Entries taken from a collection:
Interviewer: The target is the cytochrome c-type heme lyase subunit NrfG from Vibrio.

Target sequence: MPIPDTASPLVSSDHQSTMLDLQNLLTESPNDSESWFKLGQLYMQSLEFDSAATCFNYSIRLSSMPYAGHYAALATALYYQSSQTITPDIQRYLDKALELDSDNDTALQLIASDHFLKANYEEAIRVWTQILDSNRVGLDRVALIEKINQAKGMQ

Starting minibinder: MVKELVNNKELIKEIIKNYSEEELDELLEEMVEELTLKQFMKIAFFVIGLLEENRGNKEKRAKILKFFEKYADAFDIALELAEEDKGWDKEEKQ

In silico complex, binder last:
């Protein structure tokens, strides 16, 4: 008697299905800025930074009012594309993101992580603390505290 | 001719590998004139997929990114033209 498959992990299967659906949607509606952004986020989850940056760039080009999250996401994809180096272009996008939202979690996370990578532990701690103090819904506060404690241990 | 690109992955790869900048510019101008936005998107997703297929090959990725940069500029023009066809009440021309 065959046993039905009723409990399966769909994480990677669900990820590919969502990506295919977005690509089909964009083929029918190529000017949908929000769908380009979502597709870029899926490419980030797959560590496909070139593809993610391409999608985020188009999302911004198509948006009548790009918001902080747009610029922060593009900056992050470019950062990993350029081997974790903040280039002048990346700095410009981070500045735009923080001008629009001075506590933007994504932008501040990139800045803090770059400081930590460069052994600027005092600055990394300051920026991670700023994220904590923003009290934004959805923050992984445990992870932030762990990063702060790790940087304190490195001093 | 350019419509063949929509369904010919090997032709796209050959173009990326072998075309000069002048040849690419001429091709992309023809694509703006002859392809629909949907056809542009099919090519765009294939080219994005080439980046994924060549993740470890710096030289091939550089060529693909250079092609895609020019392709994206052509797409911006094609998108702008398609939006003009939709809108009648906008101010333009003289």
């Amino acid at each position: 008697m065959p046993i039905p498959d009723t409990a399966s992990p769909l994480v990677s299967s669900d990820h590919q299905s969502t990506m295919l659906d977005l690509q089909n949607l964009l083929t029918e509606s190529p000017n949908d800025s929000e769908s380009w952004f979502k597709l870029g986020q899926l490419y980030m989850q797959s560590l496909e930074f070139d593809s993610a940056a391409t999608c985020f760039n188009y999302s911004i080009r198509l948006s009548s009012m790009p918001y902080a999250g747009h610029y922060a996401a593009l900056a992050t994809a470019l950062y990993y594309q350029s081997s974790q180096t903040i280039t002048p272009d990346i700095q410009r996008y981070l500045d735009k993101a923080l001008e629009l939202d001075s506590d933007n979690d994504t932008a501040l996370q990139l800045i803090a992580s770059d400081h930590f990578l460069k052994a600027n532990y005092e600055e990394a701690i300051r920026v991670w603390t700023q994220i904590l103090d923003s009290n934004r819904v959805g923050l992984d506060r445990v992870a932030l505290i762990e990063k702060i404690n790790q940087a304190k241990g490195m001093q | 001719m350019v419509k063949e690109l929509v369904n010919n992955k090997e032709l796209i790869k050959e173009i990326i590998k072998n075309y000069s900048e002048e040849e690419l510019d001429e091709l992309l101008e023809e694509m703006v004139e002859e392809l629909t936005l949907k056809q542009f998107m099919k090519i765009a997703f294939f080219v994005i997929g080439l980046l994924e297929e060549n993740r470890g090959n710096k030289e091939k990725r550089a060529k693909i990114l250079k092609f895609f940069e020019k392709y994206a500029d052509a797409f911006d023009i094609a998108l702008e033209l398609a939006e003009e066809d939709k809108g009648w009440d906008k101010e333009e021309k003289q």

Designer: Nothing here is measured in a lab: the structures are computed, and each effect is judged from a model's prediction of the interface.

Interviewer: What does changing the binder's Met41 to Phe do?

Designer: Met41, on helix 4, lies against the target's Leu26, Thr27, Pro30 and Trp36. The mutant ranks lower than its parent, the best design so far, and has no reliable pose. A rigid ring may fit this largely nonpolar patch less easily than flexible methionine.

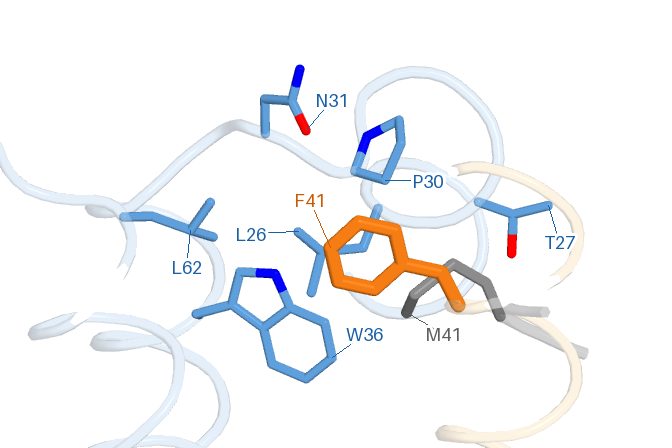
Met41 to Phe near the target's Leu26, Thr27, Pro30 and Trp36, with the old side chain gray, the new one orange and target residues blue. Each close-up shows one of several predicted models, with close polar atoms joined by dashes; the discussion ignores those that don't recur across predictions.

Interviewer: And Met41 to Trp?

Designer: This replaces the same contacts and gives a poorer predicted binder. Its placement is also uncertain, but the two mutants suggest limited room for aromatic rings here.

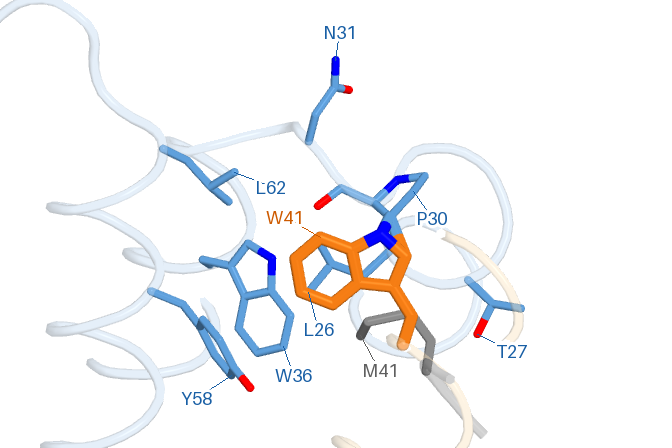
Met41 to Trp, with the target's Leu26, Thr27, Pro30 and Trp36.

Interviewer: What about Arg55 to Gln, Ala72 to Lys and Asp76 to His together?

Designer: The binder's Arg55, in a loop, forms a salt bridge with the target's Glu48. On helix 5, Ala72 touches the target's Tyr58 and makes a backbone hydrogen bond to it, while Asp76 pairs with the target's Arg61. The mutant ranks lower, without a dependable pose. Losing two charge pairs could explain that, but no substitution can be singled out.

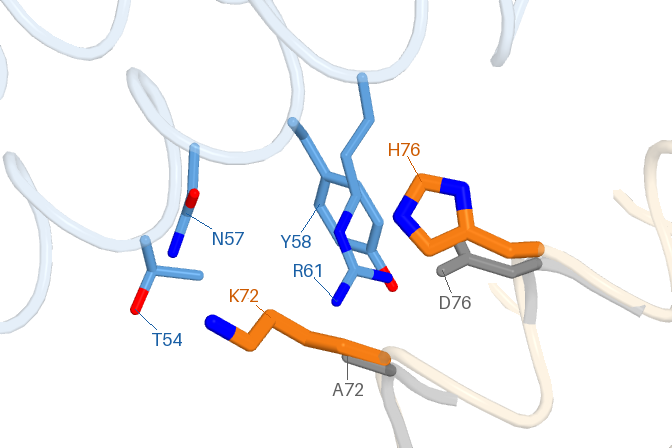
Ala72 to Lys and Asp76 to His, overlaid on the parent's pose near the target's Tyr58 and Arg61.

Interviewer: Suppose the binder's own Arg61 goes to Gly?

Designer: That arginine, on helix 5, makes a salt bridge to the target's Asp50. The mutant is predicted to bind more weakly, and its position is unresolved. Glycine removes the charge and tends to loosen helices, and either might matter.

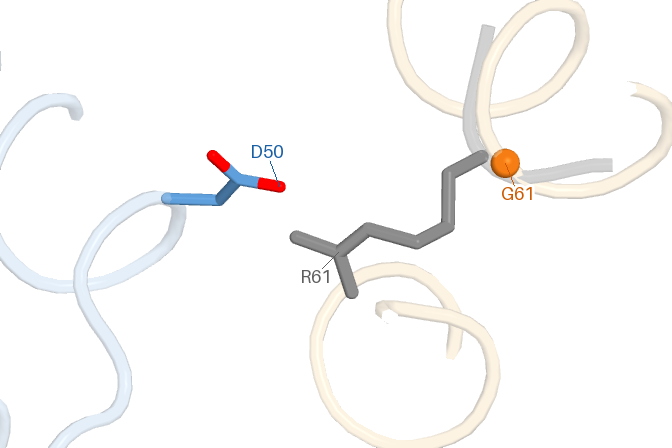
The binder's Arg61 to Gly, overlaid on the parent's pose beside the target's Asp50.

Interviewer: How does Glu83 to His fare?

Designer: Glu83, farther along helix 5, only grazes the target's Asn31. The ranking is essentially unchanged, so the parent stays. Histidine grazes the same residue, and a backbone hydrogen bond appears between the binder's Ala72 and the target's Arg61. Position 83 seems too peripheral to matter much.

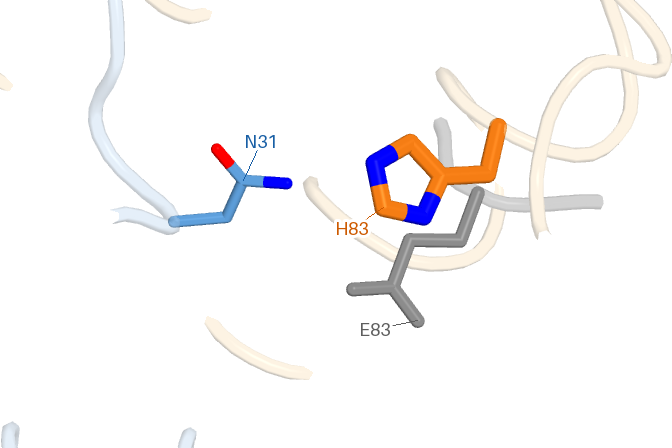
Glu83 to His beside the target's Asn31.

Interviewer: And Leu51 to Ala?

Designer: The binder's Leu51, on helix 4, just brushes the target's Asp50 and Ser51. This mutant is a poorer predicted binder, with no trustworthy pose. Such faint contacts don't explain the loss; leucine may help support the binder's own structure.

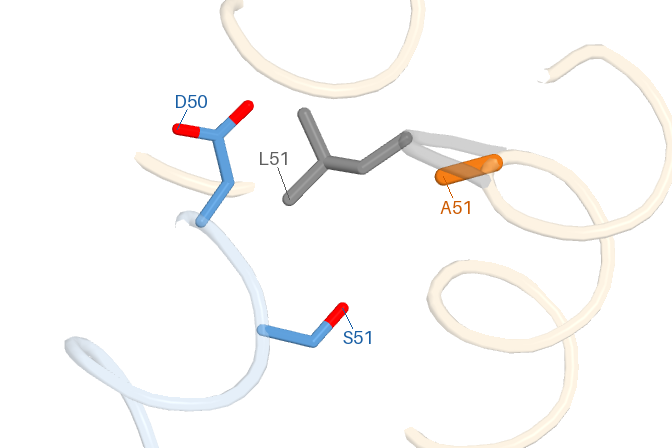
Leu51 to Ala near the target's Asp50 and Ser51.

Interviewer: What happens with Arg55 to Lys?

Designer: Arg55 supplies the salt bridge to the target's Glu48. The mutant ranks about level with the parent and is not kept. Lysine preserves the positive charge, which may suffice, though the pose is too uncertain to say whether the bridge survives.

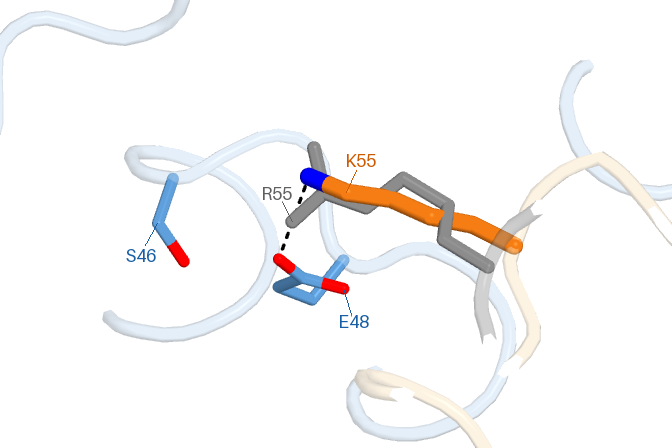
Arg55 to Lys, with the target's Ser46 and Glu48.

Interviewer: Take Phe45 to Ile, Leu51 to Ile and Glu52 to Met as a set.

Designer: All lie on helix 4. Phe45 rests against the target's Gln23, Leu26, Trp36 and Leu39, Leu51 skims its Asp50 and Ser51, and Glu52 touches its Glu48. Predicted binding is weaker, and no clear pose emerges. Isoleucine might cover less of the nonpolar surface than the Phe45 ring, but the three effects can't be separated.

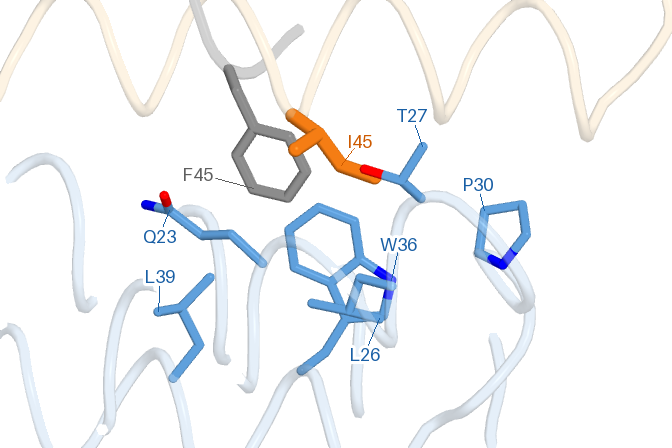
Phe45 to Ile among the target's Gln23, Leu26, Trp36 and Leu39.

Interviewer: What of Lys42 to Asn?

What you need to do: Copy the records exactly. Skip the images.

Expected output:
Interviewer: The target is the cytochrome c-type heme lyase subunit NrfG from Vibrio.

Target sequence: MPIPDTASPLVSSDHQSTMLDLQNLLTESPNDSESWFKLGQLYMQSLEFDSAATCFNYSIRLSSMPYAGHYAALATALYYQSSQTITPDIQRYLDKALELDSDNDTALQLIASDHFLKANYEEAIRVWTQILDSNRVGLDRVALIEKINQAKGMQ

Starting minibinder: MVKELVNNKELIKEIIKNYSEEELDELLEEMVEELTLKQFMKIAFFVIGLLEENRGNKEKRAKILKFFEKYADAFDIALELAEEDKGWDKEEKQ

In silico complex, binder last:
């Protein structure tokens, strides 16, 4: 008697299905800025930074009012594309993101992580603390505290 | 001719590998004139997929990114033209 498959992990299967659906949607509606952004986020989850940056760039080009999250996401994809180096272009996008939202979690996370990578532990701690103090819904506060404690241990 | 690109992955790869900048510019101008936005998107997703297929090959990725940069500029023009066809009440021309 065959046993039905009723409990399966769909994480990677669900990820590919969502990506295919977005690509089909964009083929029918190529000017949908929000769908380009979502597709870029899926490419980030797959560590496909070139593809993610391409999608985020188009999302911004198509948006009548790009918001902080747009610029922060593009900056992050470019950062990993350029081997974790903040280039002048990346700095410009981070500045735009923080001008629009001075506590933007994504932008501040990139800045803090770059400081930590460069052994600027005092600055990394300051920026991670700023994220904590923003009290934004959805923050992984445990992870932030762990990063702060790790940087304190490195001093 | 350019419509063949929509369904010919090997032709796209050959173009990326072998075309000069002048040849690419001429091709992309023809694509703006002859392809629909949907056809542009099919090519765009294939080219994005080439980046994924060549993740470890710096030289091939550089060529693909250079092609895609020019392709994206052509797409911006094609998108702008398609939006003009939709809108009648906008101010333009003289």
């Amino acid at each position: 008697m065959p046993i039905p498959d009723t409990a399966s992990p769909l994480v990677s299967s669900d990820h590919q299905s969502t990506m295919l659906d977005l690509q089909n949607l964009l083929t029918e509606s190529p000017n949908d800025s929000e769908s380009w952004f979502k597709l870029g986020q899926l490419y980030m989850q797959s560590l496909e930074f070139d593809s993610a940056a391409t999608c985020f760039n188009y999302s911004i080009r198509l948006s009548s009012m790009p918001y902080a999250g747009h610029y922060a996401a593009l900056a992050t994809a470019l950062y990993y594309q350029s081997s974790q180096t903040i280039t002048p272009d990346i700095q410009r996008y981070l500045d735009k993101a923080l001008e629009l939202d001075s506590d933007n979690d994504t932008a501040l996370q990139l800045i803090a992580s770059d400081h930590f990578l460069k052994a600027n532990y005092e600055e990394a701690i300051r920026v991670w603390t700023q994220i904590l103090d923003s009290n934004r819904v959805g923050l992984d506060r445990v992870a932030l505290i762990e990063k702060i404690n790790q940087a304190k241990g490195m001093q | 001719m350019v419509k063949e690109l929509v369904n010919n992955k090997e032709l796209i790869k050959e173009i990326i590998k072998n075309y000069s900048e002048e040849e690419l510019d001429e091709l992309l101008e023809e694509m703006v004139e002859e392809l629909t936005l949907k056809q542009f998107m099919k090519i765009a997703f294939f080219v994005i997929g080439l980046l994924e297929e060549n993740r470890g090959n710096k030289e091939k990725r550089a060529k693909i990114l250079k092609f895609f940069e020019k392709y994206a500029d052509a797409f911006d023009i094609a998108l702008e033209l398609a939006e003009e066809d939709k809108g009648w009440d906008k101010e333009e021309k003289q």

Designer: Nothing here is measured in a lab: the structures are computed, and each effect is judged from a model's prediction of the interface.

Interviewer: What does changing the binder's Met41 to Phe do?

Designer: Met41, on helix 4, lies against the target's Leu26, Thr27, Pro30 and Trp36. The mutant ranks lower than its parent, the best design so far, and has no reliable pose. A rigid ring may fit this largely nonpolar patch less easily than flexible methionine.

Met41 to Phe near the target's Leu26, Thr27, Pro30 and Trp36, with the old side chain gray, the new one orange and target residues blue. Each close-up shows one of several predicted models, with close polar atoms joined by dashes; the discussion ignores those that don't recur across predictions.

Interviewer: And Met41 to Trp?

Designer: This replaces the same contacts and gives a poorer predicted binder. Its placement is also uncertain, but the two mutants suggest limited room for aromatic rings here.

Met41 to Trp, with the target's Leu26, Thr27, Pro30 and Trp36.

Interviewer: What about Arg55 to Gln, Ala72 to Lys and Asp76 to His together?

Designer: The binder's Arg55, in a loop, forms a salt bridge with the target's Glu48. On helix 5, Ala72 touches the target's Tyr58 and makes a backbone hydrogen bond to it, while Asp76 pairs with the target's Arg61. The mutant ranks lower, without a dependable pose. Losing two charge pairs could explain that, but no substitution can be singled out.

Ala72 to Lys and Asp76 to His, overlaid on the parent's pose near the target's Tyr58 and Arg61.

Interviewer: Suppose the binder's own Arg61 goes to Gly?

Designer: That arginine, on helix 5, makes a salt bridge to the target's Asp50. The mutant is predicted to bind more weakly, and its position is unresolved. Glycine removes the charge and tends to loosen helices, and either might matter.

The binder's Arg61 to Gly, overlaid on the parent's pose beside the target's Asp50.

Interviewer: How does Glu83 to His fare?

Designer: Glu83, farther along helix 5, only grazes the target's Asn31. The ranking is essentially unchanged, so the parent stays. Histidine grazes the same residue, and a backbone hydrogen bond appears between the binder's Ala72 and the target's Arg61. Position 83 seems too peripheral to matter much.

Glu83 to His beside the target's Asn31.

Interviewer: And Leu51 to Ala?

Designer: The binder's Leu51, on helix 4, just brushes the target's Asp50 and Ser51. This mutant is a poorer predicted binder, with no trustworthy pose. Such faint contacts don't explain the loss; leucine may help support the binder's own structure.

Leu51 to Ala near the target's Asp50 and Ser51.

Interviewer: What happens with Arg55 to Lys?

Designer: Arg55 supplies the salt bridge to the target's Glu48. The mutant ranks about level with the parent and is not kept. Lysine preserves the positive charge, which may suffice, though the pose is too uncertain to say whether the bridge survives.

Arg55 to Lys, with the target's Ser46 and Glu48.

Interviewer: Take Phe45 to Ile, Leu51 to Ile and Glu52 to Met as a set.

Designer: All lie on helix 4. Phe45 rests against the target's Gln23, Leu26, Trp36 and Leu39, Leu51 skims its Asp50 and Ser51, and Glu52 touches its Glu48. Predicted binding is weaker, and no clear pose emerges. Isoleucine might cover less of the nonpolar surface than the Phe45 ring, but the three effects can't be separated.

Phe45 to Ile among the target's Gln23, Leu26, Trp36 and Leu39.

Interviewer: What of Lys42 to Asn?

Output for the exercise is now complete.